Lula participou da primeira edição do Fórum em 2001, quando ainda não estava no poder. Como presidente, esteve nas edições de 2003 e 2005 em Porto Alegre e na do ano passado, em Belém. Com mais de 80% de aprovação nas pesquisas, o presidente reencontrou um Fórum Social Mundial sem o brilho de antes. Ainda assim, não perdeu a oportunidade de fazer campanha para os ministros Dilma Rousseff (Casa Civil) e Tarso Genro (Justiça) que disputam a Presidência e o governo do Rio Grande do Sul, respectivamente.

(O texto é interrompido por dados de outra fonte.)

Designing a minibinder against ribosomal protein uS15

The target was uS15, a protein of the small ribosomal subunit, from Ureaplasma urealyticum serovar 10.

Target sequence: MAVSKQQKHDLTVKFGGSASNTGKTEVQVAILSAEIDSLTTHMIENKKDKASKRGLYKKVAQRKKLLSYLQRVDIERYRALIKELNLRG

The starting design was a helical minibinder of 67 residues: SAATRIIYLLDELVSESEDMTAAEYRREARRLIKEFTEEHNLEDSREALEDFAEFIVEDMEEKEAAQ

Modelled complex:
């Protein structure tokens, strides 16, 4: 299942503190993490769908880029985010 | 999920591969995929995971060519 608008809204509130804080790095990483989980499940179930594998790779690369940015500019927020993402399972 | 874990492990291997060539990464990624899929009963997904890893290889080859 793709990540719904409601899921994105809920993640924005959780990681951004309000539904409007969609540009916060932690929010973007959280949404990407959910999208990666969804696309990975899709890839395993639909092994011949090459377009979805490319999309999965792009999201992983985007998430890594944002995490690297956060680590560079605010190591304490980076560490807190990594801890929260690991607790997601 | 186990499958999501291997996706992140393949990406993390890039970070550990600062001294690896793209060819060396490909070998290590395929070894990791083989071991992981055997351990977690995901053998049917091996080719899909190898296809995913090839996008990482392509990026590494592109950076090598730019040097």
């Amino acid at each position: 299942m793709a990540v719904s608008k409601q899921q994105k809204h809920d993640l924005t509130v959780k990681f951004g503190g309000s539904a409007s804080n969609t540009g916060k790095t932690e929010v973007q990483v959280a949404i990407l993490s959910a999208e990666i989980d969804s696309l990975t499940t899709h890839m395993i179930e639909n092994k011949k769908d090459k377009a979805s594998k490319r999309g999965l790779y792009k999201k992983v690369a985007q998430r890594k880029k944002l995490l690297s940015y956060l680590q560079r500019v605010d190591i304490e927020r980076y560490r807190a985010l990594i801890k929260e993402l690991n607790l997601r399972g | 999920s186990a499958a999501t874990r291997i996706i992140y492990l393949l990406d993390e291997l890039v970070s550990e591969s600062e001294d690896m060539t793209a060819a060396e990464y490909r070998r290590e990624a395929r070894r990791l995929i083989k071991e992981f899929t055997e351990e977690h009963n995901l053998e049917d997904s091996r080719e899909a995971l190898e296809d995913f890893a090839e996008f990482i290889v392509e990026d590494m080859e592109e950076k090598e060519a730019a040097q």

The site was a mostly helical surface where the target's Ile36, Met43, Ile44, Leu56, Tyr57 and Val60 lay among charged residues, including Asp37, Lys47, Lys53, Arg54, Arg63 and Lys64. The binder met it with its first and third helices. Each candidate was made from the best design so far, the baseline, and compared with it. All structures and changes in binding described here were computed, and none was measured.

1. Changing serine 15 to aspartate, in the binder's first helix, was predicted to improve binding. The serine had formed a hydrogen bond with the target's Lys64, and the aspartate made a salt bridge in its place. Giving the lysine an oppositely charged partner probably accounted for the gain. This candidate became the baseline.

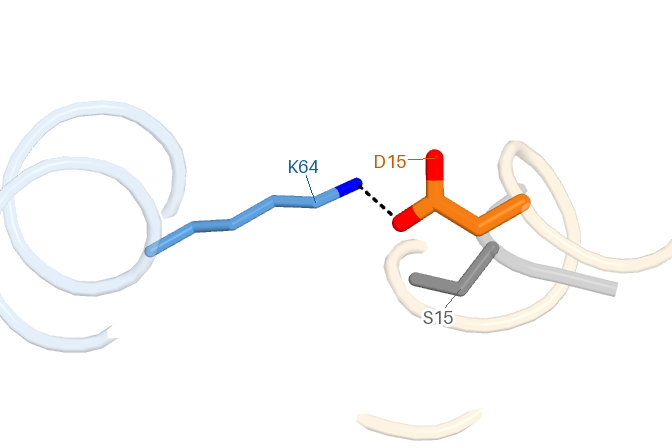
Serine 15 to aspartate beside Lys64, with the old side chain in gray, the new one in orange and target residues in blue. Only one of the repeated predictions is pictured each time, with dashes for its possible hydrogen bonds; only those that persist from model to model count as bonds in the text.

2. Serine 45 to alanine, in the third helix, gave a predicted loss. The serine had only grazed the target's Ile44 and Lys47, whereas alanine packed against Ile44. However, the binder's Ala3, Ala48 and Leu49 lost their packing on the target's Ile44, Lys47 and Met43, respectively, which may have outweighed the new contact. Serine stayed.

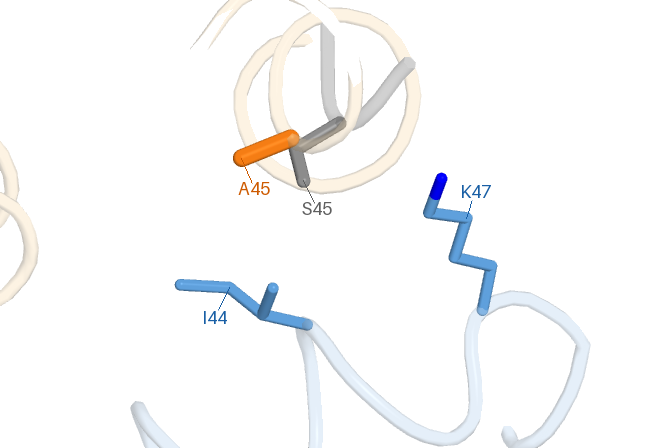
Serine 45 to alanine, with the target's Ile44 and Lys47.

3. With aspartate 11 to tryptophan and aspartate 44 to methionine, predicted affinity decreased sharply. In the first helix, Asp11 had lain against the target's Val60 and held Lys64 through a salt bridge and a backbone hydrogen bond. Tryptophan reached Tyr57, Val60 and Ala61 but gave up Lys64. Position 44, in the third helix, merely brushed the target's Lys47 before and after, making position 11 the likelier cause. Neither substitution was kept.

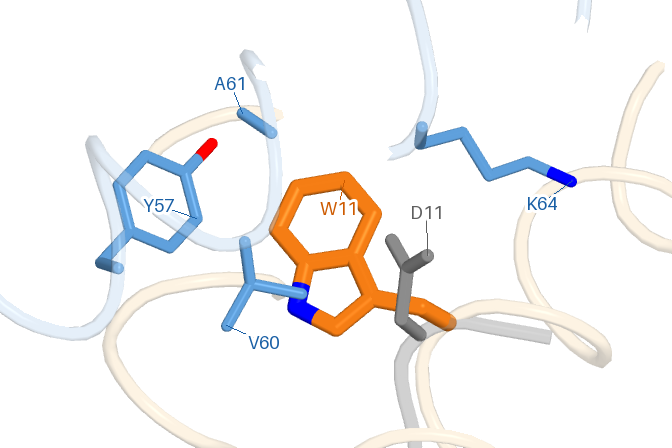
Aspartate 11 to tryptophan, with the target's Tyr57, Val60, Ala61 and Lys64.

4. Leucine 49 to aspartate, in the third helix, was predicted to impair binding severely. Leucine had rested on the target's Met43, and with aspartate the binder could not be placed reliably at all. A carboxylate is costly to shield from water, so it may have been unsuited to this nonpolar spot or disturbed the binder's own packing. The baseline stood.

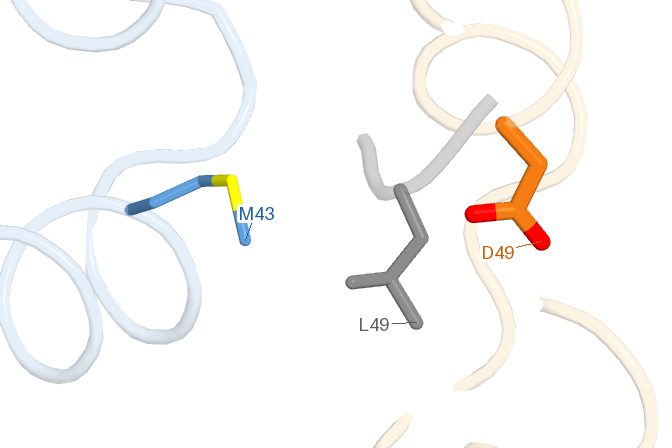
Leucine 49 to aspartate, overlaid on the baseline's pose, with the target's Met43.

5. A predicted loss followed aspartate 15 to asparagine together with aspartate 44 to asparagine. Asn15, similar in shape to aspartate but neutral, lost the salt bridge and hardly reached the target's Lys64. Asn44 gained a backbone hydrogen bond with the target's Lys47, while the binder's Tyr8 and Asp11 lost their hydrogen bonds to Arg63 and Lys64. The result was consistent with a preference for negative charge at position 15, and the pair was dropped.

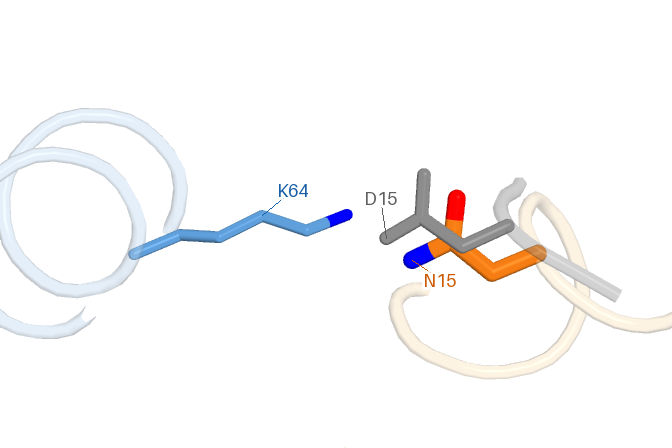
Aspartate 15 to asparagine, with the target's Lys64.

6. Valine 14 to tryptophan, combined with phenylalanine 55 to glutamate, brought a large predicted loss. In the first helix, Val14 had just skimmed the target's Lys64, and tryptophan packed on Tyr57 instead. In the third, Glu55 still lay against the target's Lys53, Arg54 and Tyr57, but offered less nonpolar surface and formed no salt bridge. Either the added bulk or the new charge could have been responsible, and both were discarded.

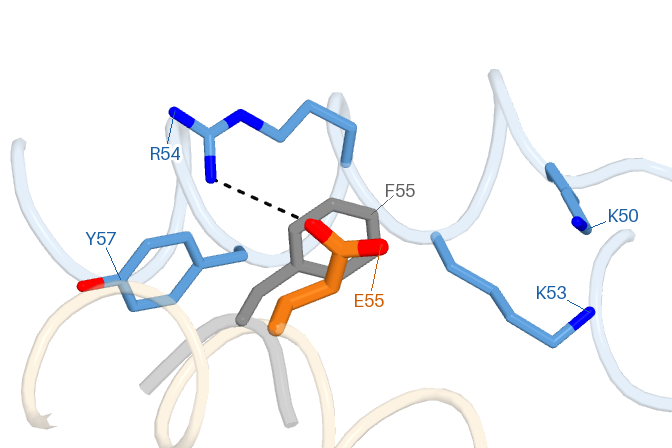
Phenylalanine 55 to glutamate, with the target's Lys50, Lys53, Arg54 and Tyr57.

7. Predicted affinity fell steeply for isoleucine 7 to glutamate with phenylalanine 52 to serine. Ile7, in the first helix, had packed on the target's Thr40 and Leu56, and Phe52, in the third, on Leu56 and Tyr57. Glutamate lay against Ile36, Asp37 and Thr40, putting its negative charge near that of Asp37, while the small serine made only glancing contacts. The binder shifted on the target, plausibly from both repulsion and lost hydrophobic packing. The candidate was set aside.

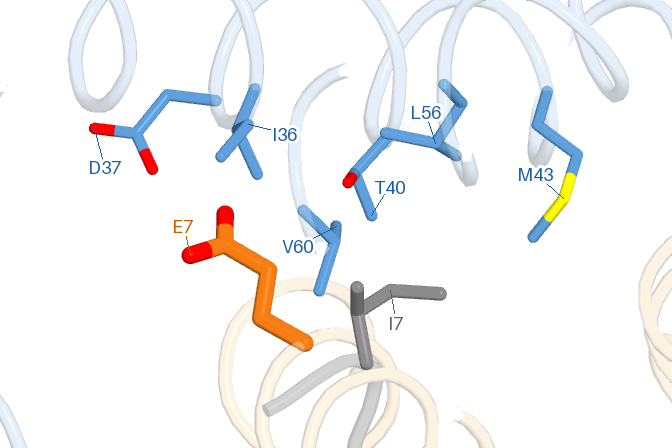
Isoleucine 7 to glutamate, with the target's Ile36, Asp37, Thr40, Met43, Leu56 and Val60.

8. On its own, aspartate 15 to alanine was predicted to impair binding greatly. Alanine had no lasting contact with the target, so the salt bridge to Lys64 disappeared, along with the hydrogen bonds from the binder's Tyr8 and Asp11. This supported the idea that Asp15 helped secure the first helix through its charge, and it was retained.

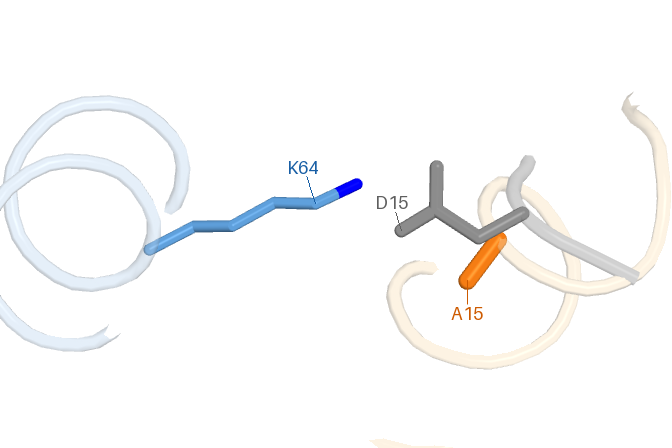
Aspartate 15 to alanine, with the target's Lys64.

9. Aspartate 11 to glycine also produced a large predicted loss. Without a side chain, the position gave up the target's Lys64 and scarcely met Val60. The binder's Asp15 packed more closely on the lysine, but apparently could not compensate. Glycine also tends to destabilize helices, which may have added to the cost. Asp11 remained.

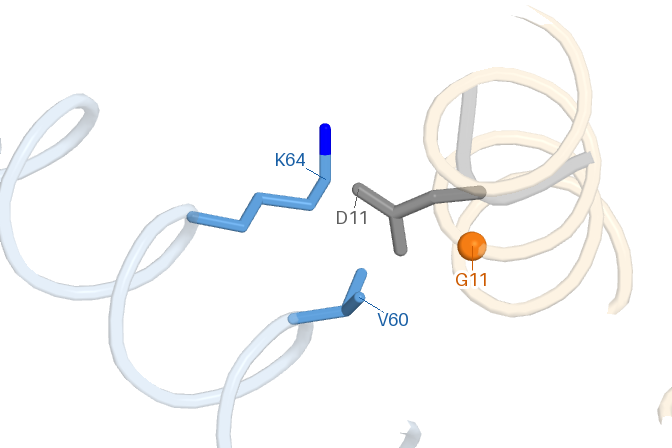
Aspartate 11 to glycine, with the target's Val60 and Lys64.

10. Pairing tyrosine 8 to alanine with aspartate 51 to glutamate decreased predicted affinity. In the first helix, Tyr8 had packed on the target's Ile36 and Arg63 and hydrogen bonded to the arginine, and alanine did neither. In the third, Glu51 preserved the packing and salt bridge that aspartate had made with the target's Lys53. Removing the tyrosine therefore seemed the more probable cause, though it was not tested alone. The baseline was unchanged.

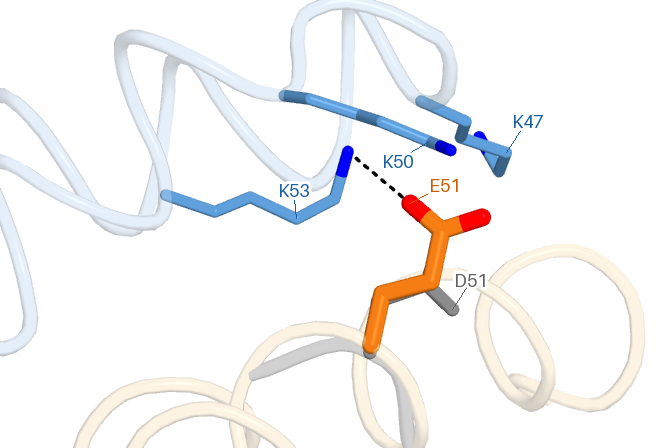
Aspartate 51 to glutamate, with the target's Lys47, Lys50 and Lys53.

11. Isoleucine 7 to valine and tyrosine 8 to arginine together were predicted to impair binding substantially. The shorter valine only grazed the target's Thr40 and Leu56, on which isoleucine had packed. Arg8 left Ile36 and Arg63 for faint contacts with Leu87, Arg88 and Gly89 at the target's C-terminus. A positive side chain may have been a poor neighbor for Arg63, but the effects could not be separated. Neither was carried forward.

Um dos organizadores do Fórum, Oded Grajew, que já assessorou o presidente, avalia que o “grande pecado” do governo Lula foi o fato de não levar à frente a reforma política. Grajew não poupa nem mesmo os grupos que compõem o evento que se intitula como alternativa ao “capitalismo liberal”. “As organizações sociais não foram suficientemente fortes para promover a reforma política. Como Lula tinha prometido fazer a reforma, talvez elas tenham ficado acomodadas na promessa”, diz Grajew. “Não foram sábias para perceber as origens das coisas.” Grajew ressalta que as atenções da chamada esquerda foram diluídas em discussões menos relevantes.

NÚMEROS

Já o sociólogo Emir Sader observou que o Lula que voltou a Porto Alegre ontem dispõe de números importantes para apresentar, citando como exemplo o aumento do índice de empregados com carteira assinada e a recuperação econômica do País depois da crise financeira internacional. “O povo não pagou o preço da crise”, diz. Para o sociólogo, o governo melhorou com a saída do ministro da Fazenda, Antonio Palocci, em 2006. “O eixo do governo passou a ser a ministra Dilma.”

Em um dos poucos momentos de descontração, aliás, Lula chamou a ministra de “Dilminha”, lembrando da presença dela na Conferência do Clima, em Copenhague, em dezembro. A plateia presente reagiu positivamente, gritando o nome da pré-candidata do PT à Presidência. Um grupo chegou a adaptar um jingle de campanha de Lula: “Olê, olé, olá, Dilma, Dilma.”